REQUIRED WORK » With the pictures removed, reproduce exactly the lines from the one that contains "Round 2 combines" through the last line of the entries below.

RECORDS FOR THE EXERCISE »
● ● ● ● ● ● ●

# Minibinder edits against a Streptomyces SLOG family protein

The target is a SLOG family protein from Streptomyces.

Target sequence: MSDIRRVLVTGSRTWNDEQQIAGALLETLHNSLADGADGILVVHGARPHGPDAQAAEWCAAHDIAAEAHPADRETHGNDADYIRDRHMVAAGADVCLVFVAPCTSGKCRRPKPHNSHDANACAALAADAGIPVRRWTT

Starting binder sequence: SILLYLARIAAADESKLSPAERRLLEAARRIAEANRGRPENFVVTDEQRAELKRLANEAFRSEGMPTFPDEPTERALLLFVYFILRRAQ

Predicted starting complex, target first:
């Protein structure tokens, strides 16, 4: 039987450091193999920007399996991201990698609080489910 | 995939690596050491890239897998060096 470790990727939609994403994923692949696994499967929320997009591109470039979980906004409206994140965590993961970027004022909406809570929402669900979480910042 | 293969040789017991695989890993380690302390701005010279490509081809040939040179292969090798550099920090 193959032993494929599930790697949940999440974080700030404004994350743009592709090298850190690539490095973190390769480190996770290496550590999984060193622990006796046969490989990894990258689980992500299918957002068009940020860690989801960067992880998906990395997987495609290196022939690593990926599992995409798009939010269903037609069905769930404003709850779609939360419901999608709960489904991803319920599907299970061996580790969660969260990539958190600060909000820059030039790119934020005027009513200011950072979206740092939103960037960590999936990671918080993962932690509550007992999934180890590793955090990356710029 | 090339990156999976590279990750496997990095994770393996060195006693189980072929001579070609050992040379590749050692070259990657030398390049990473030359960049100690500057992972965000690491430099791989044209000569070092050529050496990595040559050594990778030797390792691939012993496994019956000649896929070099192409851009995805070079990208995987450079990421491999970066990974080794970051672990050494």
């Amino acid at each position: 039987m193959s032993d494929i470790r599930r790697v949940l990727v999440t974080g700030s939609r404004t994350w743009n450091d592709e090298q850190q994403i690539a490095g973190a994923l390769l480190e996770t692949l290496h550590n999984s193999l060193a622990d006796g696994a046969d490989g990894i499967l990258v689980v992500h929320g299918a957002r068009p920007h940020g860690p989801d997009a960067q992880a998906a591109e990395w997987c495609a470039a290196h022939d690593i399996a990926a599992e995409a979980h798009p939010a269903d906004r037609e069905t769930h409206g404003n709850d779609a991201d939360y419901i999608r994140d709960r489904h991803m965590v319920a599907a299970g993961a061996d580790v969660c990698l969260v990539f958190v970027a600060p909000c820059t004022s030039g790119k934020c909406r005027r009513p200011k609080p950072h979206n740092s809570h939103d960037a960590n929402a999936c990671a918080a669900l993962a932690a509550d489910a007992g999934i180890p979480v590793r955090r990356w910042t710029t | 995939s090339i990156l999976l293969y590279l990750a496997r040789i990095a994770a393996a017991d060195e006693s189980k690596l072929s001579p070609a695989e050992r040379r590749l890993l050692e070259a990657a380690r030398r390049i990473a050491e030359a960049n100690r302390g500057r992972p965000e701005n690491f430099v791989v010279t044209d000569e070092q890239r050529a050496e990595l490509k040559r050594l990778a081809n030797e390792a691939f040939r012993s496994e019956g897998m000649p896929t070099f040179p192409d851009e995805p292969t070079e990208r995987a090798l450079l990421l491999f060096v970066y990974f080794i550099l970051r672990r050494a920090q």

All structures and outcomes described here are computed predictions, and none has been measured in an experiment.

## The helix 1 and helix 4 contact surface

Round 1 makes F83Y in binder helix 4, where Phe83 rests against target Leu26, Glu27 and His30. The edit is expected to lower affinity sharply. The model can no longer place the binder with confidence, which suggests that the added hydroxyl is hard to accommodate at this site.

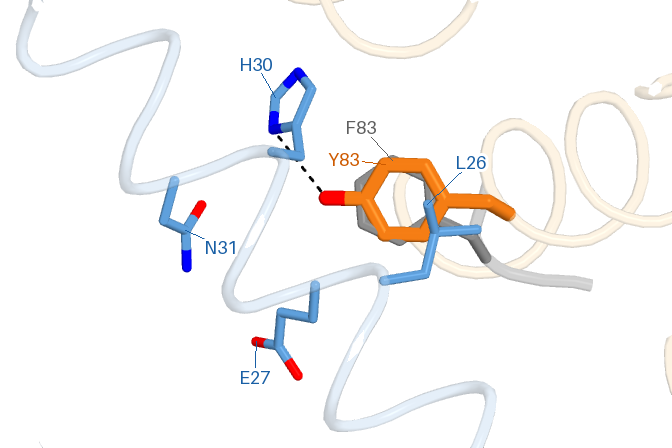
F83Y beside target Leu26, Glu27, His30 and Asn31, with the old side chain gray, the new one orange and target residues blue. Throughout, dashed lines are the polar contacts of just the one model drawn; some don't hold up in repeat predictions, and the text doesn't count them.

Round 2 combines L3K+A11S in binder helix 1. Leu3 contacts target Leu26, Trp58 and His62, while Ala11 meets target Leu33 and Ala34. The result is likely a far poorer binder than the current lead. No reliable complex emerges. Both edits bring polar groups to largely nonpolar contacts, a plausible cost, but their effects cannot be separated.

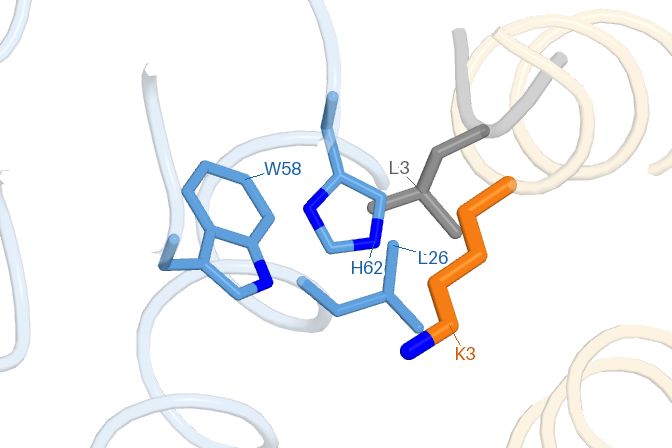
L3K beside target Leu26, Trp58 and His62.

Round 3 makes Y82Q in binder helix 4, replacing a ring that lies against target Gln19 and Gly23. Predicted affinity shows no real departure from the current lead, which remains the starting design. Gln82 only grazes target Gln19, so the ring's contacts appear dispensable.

● ● ● ● ● ● ●

OUTPUT »
Round 2 combines L3K+A11S in binder helix 1. Leu3 contacts target Leu26, Trp58 and His62, while Ala11 meets target Leu33 and Ala34. The result is likely a far poorer binder than the current lead. No reliable complex emerges. Both edits bring polar groups to largely nonpolar contacts, a plausible cost, but their effects cannot be separated.

L3K beside target Leu26, Trp58 and His62.

Round 3 makes Y82Q in binder helix 4, replacing a ring that lies against target Gln19 and Gly23. Predicted affinity shows no real departure from the current lead, which remains the starting design. Gln82 only grazes target Gln19, so the ring's contacts appear dispensable.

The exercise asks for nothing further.